■ EXERCISE INSTRUCTIONS
Give back each line of the material that contains the word "without".

■ DATA TO USE
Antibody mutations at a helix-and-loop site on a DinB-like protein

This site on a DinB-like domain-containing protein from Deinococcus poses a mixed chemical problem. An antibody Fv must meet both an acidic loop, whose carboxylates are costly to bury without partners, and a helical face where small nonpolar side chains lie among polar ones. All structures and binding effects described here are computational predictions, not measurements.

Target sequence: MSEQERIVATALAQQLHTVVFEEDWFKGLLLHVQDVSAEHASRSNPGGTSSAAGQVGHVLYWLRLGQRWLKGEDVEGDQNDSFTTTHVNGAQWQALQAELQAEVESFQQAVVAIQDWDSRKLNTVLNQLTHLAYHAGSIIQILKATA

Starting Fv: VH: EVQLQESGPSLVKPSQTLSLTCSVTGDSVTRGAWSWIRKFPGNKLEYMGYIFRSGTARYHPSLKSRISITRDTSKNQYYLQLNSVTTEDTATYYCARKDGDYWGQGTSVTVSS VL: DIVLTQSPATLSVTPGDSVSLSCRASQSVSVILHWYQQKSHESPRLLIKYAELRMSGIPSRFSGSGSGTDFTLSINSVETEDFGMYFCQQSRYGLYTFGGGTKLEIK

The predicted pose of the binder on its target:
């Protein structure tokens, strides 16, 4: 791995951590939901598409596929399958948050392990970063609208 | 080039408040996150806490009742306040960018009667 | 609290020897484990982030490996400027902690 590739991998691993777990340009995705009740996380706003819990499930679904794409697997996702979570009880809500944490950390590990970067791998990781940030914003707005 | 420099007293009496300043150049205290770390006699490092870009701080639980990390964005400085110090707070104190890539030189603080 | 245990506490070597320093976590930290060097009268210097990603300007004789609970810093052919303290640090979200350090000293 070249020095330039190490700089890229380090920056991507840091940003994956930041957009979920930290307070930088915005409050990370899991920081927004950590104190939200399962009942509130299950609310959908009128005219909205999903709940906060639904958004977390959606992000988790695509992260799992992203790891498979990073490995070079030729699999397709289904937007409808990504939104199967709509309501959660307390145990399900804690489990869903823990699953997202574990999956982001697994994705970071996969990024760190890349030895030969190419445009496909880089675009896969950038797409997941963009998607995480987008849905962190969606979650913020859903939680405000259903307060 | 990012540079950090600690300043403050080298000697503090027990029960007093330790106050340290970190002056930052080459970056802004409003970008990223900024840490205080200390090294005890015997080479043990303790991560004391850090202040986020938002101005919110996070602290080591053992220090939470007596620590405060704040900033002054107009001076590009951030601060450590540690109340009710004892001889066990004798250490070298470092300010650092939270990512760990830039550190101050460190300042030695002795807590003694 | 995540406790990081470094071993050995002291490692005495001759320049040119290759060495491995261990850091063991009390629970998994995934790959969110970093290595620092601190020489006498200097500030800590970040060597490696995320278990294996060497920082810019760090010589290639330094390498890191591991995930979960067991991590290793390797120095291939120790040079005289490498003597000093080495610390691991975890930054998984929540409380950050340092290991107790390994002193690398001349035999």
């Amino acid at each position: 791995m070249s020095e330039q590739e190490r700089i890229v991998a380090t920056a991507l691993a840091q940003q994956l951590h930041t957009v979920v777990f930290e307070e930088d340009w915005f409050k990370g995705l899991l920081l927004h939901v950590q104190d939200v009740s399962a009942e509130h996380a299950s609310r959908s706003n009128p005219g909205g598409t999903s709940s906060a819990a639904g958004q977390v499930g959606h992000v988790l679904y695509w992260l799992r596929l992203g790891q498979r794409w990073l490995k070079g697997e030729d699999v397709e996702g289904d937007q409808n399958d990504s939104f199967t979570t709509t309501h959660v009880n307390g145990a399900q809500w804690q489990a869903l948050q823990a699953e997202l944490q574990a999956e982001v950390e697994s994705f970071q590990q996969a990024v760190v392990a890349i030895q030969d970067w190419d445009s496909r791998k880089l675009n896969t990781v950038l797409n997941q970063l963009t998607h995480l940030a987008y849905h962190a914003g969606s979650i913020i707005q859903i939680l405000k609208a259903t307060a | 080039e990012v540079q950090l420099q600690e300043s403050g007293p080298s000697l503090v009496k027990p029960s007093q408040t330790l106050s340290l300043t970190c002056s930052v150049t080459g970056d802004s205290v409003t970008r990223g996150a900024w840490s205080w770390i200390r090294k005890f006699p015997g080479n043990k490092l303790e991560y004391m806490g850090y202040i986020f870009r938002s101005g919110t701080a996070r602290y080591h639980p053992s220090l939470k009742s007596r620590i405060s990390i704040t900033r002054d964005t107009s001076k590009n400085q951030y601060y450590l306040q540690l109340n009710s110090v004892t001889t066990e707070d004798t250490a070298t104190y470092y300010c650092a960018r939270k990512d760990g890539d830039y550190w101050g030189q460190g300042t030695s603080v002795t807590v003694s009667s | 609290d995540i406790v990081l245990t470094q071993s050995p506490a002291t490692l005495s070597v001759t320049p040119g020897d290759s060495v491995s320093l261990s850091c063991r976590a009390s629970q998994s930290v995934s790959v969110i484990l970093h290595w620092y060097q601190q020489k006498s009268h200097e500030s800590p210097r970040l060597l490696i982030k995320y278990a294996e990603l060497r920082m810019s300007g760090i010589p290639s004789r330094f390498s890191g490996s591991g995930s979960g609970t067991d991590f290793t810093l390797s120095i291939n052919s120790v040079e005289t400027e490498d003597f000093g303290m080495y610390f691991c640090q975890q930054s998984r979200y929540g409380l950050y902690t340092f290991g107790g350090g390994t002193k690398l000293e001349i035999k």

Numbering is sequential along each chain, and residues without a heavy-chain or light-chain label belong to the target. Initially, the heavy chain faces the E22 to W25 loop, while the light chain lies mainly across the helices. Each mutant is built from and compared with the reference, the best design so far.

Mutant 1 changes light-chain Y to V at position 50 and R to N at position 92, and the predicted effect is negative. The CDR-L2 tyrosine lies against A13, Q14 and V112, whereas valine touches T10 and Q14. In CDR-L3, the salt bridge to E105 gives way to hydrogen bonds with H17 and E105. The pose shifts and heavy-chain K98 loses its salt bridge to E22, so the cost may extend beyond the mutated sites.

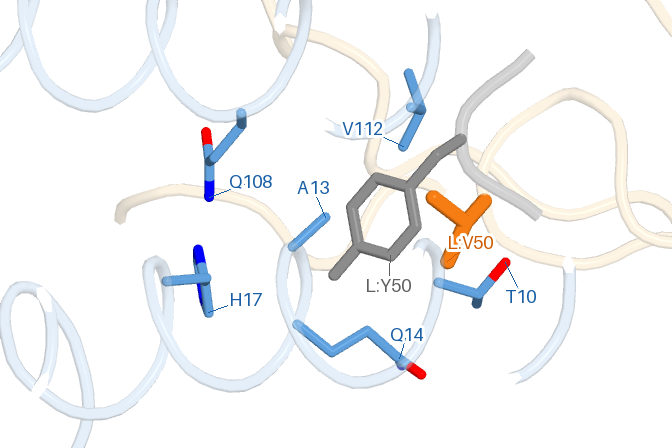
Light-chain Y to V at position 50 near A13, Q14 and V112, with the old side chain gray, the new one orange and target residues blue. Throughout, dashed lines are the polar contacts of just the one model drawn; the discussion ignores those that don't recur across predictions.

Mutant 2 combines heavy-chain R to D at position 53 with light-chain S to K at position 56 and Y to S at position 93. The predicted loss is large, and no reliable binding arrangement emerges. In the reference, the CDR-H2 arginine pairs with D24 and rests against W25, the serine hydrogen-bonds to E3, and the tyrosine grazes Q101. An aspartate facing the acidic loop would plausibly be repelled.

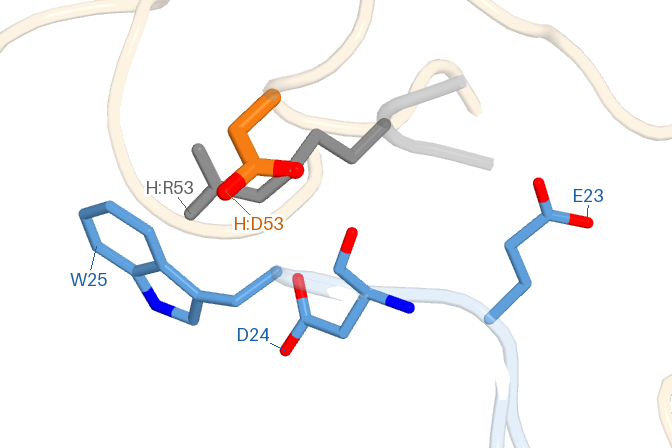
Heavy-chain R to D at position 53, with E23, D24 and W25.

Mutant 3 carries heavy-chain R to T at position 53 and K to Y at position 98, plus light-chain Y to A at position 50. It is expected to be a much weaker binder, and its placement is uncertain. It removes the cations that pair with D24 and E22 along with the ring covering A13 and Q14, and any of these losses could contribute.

■ TASK RESULT
This site on a DinB-like domain-containing protein from Deinococcus poses a mixed chemical problem. An antibody Fv must meet both an acidic loop, whose carboxylates are costly to bury without partners, and a helical face where small nonpolar side chains lie among polar ones. All structures and binding effects described here are computational predictions, not measurements.
Numbering is sequential along each chain, and residues without a heavy-chain or light-chain label belong to the target. Initially, the heavy chain faces the E22 to W25 loop, while the light chain lies mainly across the helices. Each mutant is built from and compared with the reference, the best design so far.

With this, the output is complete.